Vingt-quatre mois plus tard l’ambiance est toute autre. Lundi 15 octobre, M. Guillemot a vu se monter pour la deuxième fois de l’année un piquet de grève devant le siège de Montreuil. Déclencheur de cette mobilisation : l’annonce d’une révision des modalités de télétravail dans l’entreprise qui emploie 21 000 personnes dans le monde, dont environ 4 000 en France.
Mais la crise va bien au-delà. Le jeu Star Wars Outlaws lancé fin août, qui aurait coûté à Ubisoft entre 250 et 300 millions de dollars (entre 229 et 275 millions d’euros), ne rencontre pas le succès escompté. Le studio a dû reporter le lancement du nouvel opus d’Assassin’s Creed au-delà des fêtes de fin d’année. Le jeu doit être sans défaut. Ubisoft ne peut pas se permettre le luxe d’un nouvel échec.

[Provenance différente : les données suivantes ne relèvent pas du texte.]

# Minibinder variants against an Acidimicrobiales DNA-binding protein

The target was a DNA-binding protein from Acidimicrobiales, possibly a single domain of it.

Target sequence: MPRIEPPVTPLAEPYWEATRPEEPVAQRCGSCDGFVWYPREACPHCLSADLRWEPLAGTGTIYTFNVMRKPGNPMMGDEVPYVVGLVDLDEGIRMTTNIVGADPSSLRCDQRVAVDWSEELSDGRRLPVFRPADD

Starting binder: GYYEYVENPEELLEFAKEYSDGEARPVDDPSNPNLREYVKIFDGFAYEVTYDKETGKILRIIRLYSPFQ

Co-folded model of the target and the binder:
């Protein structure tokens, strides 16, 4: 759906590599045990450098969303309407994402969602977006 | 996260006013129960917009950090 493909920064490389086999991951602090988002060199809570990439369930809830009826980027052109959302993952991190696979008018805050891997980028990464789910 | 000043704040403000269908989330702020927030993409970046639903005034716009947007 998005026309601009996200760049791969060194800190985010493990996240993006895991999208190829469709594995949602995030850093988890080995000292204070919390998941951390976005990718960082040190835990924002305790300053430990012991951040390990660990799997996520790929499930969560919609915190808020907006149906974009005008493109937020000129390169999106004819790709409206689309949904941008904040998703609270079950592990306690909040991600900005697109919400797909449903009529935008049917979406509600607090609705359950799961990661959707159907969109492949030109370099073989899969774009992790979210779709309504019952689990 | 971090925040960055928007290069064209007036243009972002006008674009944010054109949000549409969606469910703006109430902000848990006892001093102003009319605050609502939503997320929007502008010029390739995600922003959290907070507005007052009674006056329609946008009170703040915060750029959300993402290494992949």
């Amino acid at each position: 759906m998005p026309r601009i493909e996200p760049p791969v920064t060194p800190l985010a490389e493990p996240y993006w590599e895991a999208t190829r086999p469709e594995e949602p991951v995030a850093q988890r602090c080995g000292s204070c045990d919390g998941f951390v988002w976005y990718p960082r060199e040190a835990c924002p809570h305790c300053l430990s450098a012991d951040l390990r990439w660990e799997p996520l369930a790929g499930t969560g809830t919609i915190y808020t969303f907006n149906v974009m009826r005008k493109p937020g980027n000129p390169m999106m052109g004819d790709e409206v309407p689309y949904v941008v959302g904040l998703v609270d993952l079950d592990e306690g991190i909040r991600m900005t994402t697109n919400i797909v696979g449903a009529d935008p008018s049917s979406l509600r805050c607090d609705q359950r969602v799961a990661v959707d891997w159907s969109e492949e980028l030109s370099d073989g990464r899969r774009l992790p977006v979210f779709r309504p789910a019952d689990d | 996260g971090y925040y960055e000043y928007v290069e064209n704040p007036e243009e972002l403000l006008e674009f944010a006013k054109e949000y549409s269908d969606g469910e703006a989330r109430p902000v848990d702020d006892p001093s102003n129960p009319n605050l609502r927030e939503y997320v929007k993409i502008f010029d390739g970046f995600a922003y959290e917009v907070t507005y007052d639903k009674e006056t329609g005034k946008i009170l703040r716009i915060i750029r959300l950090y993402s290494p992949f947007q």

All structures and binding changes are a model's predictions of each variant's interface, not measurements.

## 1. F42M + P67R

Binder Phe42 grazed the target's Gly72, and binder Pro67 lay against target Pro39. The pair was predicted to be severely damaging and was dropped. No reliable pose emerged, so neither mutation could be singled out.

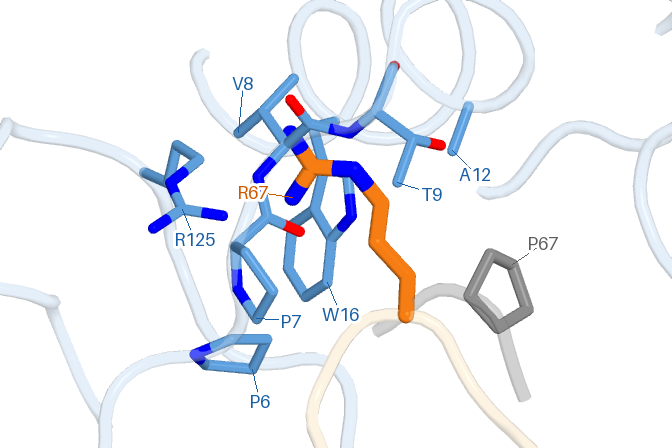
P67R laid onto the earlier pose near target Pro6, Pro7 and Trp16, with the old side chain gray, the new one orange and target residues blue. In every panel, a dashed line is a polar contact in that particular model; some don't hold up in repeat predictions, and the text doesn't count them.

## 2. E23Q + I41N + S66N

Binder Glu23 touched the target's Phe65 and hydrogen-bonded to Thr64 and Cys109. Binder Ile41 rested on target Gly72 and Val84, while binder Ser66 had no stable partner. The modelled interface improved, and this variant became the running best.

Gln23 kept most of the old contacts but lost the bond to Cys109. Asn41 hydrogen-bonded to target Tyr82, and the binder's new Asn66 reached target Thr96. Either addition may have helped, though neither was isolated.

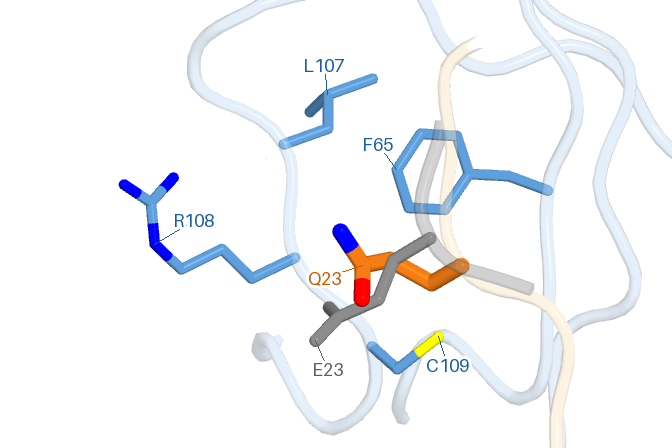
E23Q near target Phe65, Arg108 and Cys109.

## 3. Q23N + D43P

Comme si Ubisoft avait perdu la recette
Rien de tout cela n’a échappé aux investisseurs. L’action s’est effondrée sous les 10 euros fin septembre – bien loin des 100 euros qu’elle avait brièvement dépassés en juillet 2018. Désormais, l’hypothèse d’une sortie de la Bourse n’est plus exclue ni celle d’une vente de la société. Si, début octobre, la compagnie a parlé de « spéculations de la presse » concernant son avenir, elle a aussi admis qu’elle « examine régulièrement toutes ses options stratégiques ». Comme si Ubisoft avait perdu la recette de ce qui a toujours constitué son succès : rester indépendant et constituer des licences fortes.

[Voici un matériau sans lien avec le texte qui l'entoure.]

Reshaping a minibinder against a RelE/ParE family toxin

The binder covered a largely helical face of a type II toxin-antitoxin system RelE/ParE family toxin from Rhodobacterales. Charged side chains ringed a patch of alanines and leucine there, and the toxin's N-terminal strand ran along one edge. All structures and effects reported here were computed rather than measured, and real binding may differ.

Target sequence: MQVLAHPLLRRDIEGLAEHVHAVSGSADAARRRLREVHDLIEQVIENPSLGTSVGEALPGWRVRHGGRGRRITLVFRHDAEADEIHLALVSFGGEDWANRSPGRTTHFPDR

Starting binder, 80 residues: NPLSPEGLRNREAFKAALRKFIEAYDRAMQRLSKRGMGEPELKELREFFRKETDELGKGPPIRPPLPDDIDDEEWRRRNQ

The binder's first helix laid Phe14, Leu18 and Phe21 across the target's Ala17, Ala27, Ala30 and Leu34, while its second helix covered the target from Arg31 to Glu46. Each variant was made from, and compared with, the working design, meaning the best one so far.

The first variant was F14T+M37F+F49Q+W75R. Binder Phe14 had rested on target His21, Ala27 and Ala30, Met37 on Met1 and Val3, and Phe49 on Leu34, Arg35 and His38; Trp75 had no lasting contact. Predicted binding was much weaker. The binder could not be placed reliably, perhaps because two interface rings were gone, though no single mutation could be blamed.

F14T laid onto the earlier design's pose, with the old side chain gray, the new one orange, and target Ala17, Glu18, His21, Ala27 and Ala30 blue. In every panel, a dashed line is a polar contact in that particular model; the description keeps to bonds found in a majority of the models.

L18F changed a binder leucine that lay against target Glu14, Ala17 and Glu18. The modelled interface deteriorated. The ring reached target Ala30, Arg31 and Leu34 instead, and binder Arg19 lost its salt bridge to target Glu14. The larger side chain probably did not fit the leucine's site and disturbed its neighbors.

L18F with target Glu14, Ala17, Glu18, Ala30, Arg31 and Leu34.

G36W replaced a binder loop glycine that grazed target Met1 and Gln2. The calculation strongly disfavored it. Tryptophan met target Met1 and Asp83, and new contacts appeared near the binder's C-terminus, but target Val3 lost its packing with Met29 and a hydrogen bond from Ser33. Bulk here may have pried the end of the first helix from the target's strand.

Au cours de son histoire, le numéro un français a en effet misé avant tout sur ses propres forces. Il a certes réalisé quelques acquisitions gagnantes comme le rachat en 2000 du studio Red Storm Entertainment, qui lui a permis d’exploiter la série des Tom Clancy. En 2001, il met aussi la main sur la licence Prince of Persia. Deux coups de génie. Mais c’est surtout avec ses propres créations qu’Ubisoft s’est fait un nom.
En 1995, le studio profite de la sortie de la première PlayStation pour lancer Rayman, un jeu qui connaît sur-le-champ un succès mondial. Le talent d’Ubisoft dès lors est de savoir étirer dans le temps la popularité de ses propres licences grâce à de nouveaux épisodes ou à des déclinaisons sur d’autres supports (séries, films).